*TO DO*
In your reply, reproduce the lines from the first one below to the line containing "The starting binder, a", inclusive, exactly as they stand.

● ● ● ● ● ● ●

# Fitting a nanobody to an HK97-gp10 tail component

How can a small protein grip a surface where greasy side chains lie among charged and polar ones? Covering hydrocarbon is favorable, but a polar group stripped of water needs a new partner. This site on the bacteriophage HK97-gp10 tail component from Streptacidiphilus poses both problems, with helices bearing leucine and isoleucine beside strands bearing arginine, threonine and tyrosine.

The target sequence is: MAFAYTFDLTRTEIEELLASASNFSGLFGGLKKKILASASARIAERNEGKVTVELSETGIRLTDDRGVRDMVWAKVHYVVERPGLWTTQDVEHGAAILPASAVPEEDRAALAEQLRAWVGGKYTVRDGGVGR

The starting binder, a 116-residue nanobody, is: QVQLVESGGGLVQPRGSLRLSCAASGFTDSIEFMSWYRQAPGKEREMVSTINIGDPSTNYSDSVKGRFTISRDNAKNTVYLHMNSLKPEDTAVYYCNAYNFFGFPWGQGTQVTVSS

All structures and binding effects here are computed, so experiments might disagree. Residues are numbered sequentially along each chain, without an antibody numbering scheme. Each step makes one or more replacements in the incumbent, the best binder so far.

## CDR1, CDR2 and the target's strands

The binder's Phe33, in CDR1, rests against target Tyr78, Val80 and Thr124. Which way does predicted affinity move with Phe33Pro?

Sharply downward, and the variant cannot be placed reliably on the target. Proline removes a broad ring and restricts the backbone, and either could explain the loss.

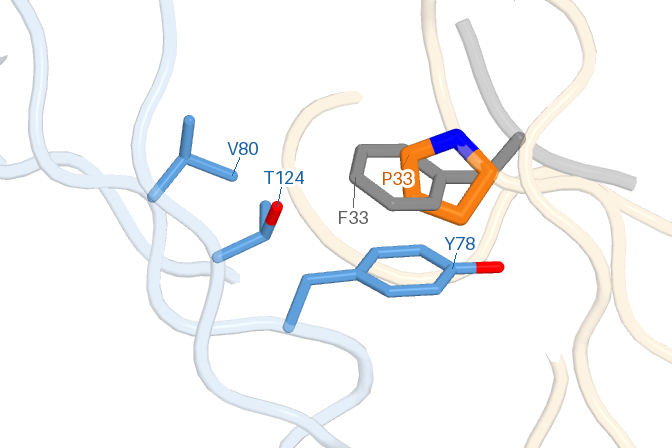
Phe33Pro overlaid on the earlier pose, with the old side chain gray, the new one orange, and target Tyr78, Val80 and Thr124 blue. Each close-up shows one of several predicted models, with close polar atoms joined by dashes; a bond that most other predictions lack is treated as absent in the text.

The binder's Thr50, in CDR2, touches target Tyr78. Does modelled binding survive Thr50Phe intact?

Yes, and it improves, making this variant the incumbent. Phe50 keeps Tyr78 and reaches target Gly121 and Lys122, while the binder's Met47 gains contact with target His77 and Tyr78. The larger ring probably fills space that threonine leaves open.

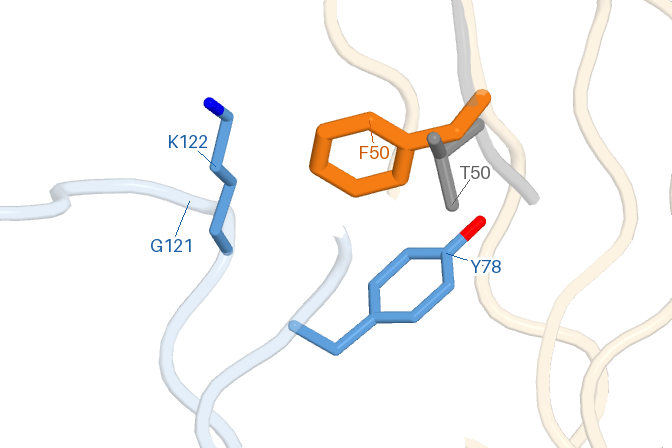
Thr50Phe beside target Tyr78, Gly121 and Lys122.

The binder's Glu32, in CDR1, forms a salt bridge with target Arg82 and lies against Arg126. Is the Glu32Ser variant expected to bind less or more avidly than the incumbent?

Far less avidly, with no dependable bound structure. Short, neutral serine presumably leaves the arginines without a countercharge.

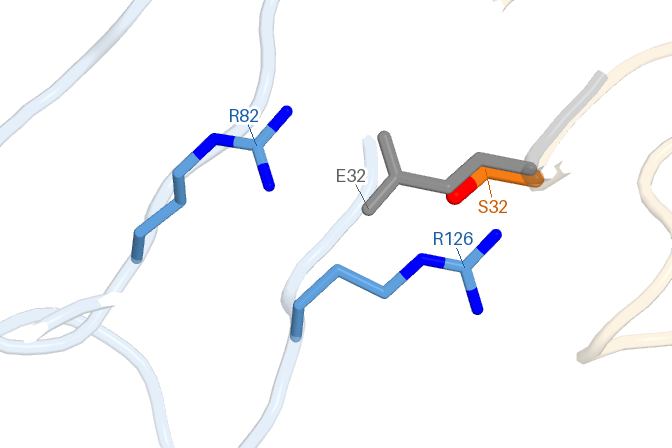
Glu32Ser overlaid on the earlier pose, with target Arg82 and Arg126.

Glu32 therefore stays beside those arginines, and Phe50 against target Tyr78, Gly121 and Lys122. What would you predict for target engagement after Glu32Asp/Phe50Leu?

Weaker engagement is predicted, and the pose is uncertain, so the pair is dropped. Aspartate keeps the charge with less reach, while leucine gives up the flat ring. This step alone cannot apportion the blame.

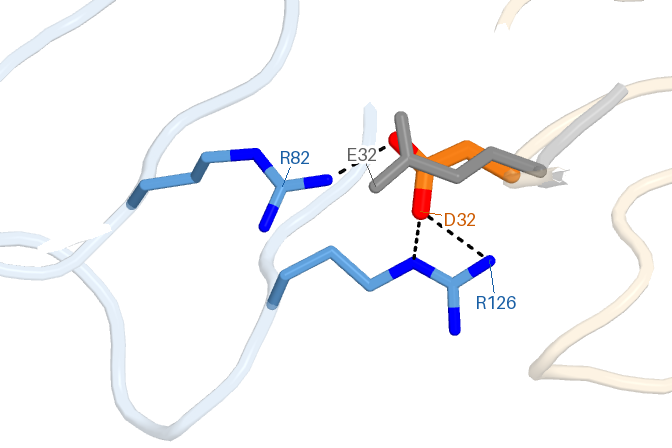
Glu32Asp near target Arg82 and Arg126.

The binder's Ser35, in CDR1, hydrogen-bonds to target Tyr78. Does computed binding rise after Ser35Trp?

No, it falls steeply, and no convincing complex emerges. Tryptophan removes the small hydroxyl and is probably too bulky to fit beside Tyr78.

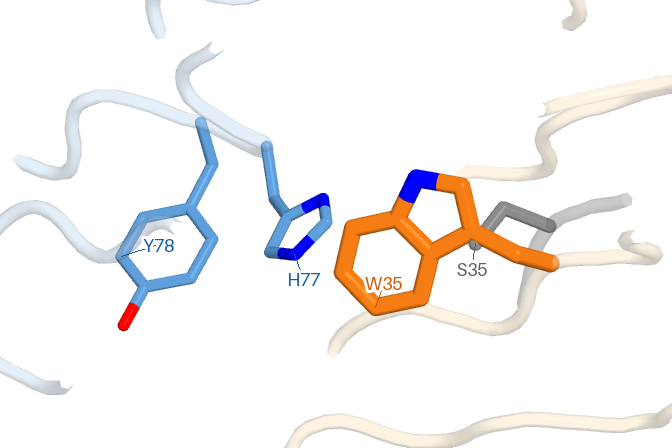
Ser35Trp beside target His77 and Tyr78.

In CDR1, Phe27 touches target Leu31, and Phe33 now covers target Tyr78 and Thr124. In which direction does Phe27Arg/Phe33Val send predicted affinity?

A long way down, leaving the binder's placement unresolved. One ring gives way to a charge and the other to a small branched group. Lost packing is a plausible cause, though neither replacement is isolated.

● ● ● ● ● ● ●

*PROBLEM SOLUTION*
# Fitting a nanobody to an HK97-gp10 tail component

How can a small protein grip a surface where greasy side chains lie among charged and polar ones? Covering hydrocarbon is favorable, but a polar group stripped of water needs a new partner. This site on the bacteriophage HK97-gp10 tail component from Streptacidiphilus poses both problems, with helices bearing leucine and isoleucine beside strands bearing arginine, threonine and tyrosine.

The target sequence is: MAFAYTFDLTRTEIEELLASASNFSGLFGGLKKKILASASARIAERNEGKVTVELSETGIRLTDDRGVRDMVWAKVHYVVERPGLWTTQDVEHGAAILPASAVPEEDRAALAEQLRAWVGGKYTVRDGGVGR

The starting binder, a 116-residue nanobody, is: QVQLVESGGGLVQPRGSLRLSCAASGFTDSIEFMSWYRQAPGKEREMVSTINIGDPSTNYSDSVKGRFTISRDNAKNTVYLHMNSLKPEDTAVYYCNAYNFFGFPWGQGTQVTVSS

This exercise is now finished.